Mr. Scully nods. “You should go home.” Mulder’s head shoots up. “Get some rest and nourish yourself. You look homeless.” He chuckles, even though he’s not sure if it’s a joke. “My wife will be here soon. She’ll give you a call if anything changes.”
“Thank you, sir.” Mulder stands up to leave, though he can’t quite bring himself to let go of Scully’s hand that easily.
“Thank you for loving my daughter.”
Mulder feels his eyes dampen and quickly nods before letting Scully’s hand go.
—
“I had the strength of your beliefs,” Scully says, brimming with happiness despite looking tired down to the bone.

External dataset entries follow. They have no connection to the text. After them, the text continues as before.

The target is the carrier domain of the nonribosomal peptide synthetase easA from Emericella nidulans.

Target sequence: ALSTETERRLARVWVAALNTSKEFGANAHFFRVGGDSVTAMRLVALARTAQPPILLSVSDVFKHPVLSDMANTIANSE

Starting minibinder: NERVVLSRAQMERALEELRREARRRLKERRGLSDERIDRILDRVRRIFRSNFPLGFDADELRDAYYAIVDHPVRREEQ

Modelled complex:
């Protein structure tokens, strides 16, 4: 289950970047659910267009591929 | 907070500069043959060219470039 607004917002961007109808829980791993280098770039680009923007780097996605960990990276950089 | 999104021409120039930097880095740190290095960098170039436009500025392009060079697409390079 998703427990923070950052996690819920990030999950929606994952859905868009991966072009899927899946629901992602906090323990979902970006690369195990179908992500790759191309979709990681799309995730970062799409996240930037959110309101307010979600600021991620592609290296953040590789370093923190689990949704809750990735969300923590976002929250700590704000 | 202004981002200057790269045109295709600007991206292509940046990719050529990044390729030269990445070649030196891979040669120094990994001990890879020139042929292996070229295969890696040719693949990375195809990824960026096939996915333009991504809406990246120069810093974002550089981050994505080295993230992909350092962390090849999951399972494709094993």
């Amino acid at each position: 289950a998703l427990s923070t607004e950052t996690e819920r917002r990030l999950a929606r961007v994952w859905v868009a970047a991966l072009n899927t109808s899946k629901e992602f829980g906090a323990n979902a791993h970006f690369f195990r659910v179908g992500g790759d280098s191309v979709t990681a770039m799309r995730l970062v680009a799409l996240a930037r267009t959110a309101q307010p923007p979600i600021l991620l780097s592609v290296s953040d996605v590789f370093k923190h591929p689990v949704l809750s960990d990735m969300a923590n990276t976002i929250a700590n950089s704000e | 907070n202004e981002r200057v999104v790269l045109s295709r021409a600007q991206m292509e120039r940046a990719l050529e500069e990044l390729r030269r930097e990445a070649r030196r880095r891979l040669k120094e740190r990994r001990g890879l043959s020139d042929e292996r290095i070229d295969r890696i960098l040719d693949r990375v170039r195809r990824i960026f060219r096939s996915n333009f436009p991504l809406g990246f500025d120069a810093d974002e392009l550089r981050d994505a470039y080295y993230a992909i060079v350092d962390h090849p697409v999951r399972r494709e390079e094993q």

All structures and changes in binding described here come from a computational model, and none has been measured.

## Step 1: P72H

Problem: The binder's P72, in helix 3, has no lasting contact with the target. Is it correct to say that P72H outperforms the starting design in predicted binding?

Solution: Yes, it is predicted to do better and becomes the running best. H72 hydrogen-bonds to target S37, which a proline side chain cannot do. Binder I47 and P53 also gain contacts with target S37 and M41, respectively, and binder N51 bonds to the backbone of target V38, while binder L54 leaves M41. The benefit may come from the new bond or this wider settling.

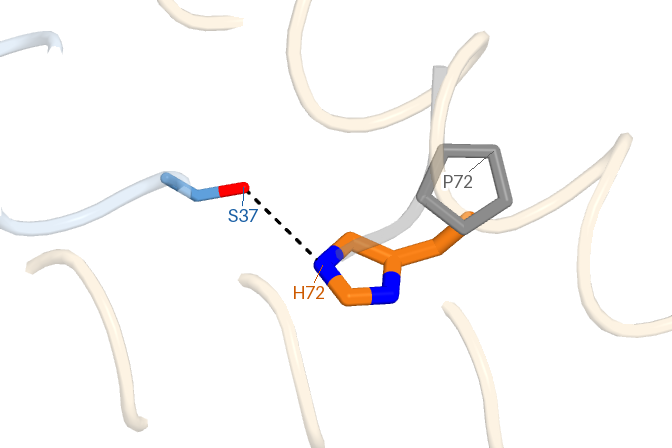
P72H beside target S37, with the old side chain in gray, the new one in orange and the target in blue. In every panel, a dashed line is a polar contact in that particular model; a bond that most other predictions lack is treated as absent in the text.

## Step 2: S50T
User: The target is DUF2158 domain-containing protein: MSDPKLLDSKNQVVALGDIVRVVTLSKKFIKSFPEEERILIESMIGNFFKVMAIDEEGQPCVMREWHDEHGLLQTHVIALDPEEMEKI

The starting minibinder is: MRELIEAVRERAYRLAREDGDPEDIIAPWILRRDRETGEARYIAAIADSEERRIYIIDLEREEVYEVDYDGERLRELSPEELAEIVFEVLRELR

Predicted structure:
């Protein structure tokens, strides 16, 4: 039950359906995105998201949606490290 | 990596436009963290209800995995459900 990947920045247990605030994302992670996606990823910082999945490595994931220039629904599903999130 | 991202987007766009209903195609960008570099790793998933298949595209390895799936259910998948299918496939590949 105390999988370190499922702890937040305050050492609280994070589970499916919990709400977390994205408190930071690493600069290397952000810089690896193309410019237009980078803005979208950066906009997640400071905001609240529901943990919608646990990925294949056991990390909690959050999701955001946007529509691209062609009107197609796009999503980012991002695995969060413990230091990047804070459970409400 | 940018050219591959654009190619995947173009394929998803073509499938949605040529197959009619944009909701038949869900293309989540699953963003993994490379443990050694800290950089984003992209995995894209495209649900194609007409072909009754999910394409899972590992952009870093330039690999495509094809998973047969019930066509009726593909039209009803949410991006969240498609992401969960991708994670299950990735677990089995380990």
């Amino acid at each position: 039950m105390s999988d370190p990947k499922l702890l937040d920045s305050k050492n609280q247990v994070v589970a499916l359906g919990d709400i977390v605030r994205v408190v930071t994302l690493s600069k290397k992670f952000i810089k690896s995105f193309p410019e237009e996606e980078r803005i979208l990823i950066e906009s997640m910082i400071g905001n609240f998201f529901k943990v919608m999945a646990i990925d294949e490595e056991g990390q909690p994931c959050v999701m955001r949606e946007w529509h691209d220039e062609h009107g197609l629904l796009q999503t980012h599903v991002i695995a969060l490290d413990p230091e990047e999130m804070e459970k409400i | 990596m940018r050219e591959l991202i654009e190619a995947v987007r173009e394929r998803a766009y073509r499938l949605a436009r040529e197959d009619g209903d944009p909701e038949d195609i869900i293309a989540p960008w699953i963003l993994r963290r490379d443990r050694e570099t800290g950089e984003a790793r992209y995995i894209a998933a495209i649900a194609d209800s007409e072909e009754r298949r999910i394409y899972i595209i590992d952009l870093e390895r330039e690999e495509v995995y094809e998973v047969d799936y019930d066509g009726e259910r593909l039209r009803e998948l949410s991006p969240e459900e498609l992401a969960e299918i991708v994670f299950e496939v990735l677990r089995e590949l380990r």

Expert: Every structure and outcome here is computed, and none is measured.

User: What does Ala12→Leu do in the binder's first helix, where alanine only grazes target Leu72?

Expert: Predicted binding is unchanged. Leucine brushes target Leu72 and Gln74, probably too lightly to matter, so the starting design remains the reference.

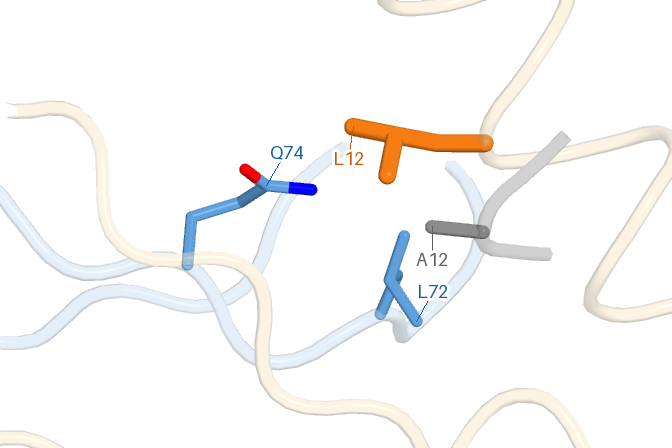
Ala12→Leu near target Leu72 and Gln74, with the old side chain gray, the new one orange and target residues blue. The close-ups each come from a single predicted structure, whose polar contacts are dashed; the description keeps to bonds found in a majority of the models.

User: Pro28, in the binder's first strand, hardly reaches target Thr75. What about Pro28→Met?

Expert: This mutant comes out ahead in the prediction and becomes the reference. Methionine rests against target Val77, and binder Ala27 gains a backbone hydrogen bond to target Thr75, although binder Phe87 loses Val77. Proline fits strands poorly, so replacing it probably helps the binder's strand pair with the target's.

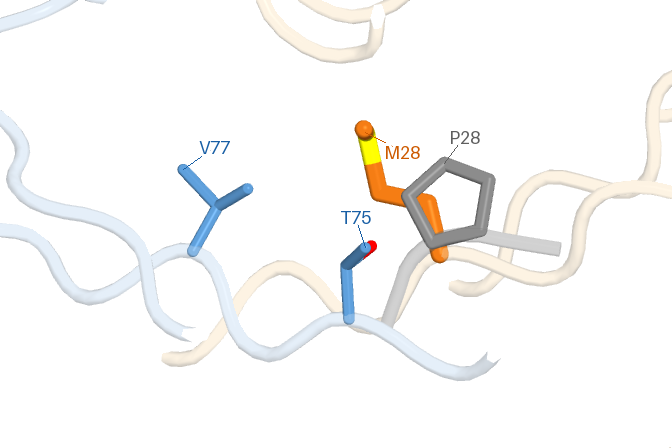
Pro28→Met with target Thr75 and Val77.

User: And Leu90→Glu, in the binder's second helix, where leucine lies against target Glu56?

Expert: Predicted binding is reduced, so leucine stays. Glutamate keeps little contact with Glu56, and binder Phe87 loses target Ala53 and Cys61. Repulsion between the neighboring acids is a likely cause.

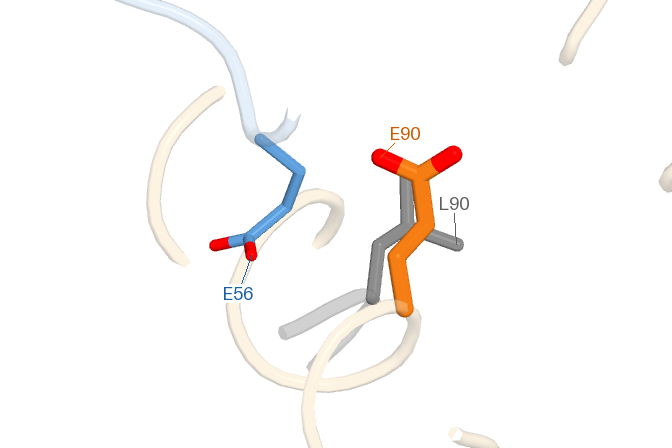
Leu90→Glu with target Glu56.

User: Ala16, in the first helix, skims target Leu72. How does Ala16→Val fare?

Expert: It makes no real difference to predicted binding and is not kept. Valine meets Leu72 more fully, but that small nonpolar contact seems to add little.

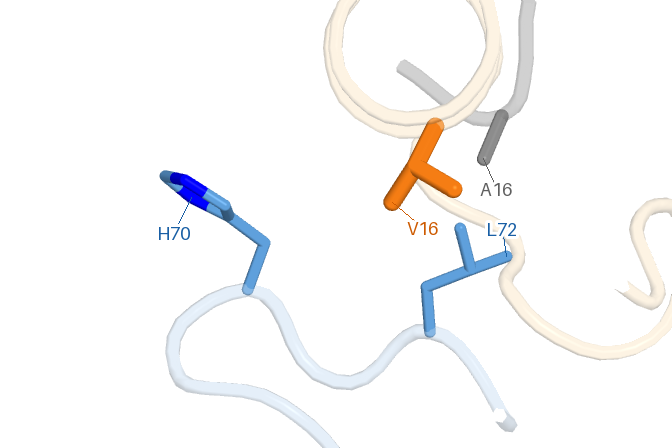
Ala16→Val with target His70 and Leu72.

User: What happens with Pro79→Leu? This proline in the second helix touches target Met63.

She and Melissa badger him into a chair, and he acquiesces bashfully. “I almost forgot.” Mulder reaches behind his neck to undo the clasp of her cross necklace, presenting it to her. “Roll over.” Scully fingers it once she’s on her back again, beaming at him.
“Where did you get it?” Mr. Scully asks, and Mulder looks first at him, then to Maggie.
“I gave it to him for safekeeping. I trusted him to keep it close,” Maggie says, holding her husband’s hand.
“Thank you, Mulder,” Scully says, taking his hand in hers.
They gaze at each other, heedless of the people around them, and Bill Scully realizes that whether or not they know it—though his wife and elder daughter seem to know this already—that man will be his son-in-law one day, should Dana choose to marry. They’re already inextricably tied to one another; they refuse to be separated, he knows.
“Thank you for your diligence, Fox,” he says, nodding to him.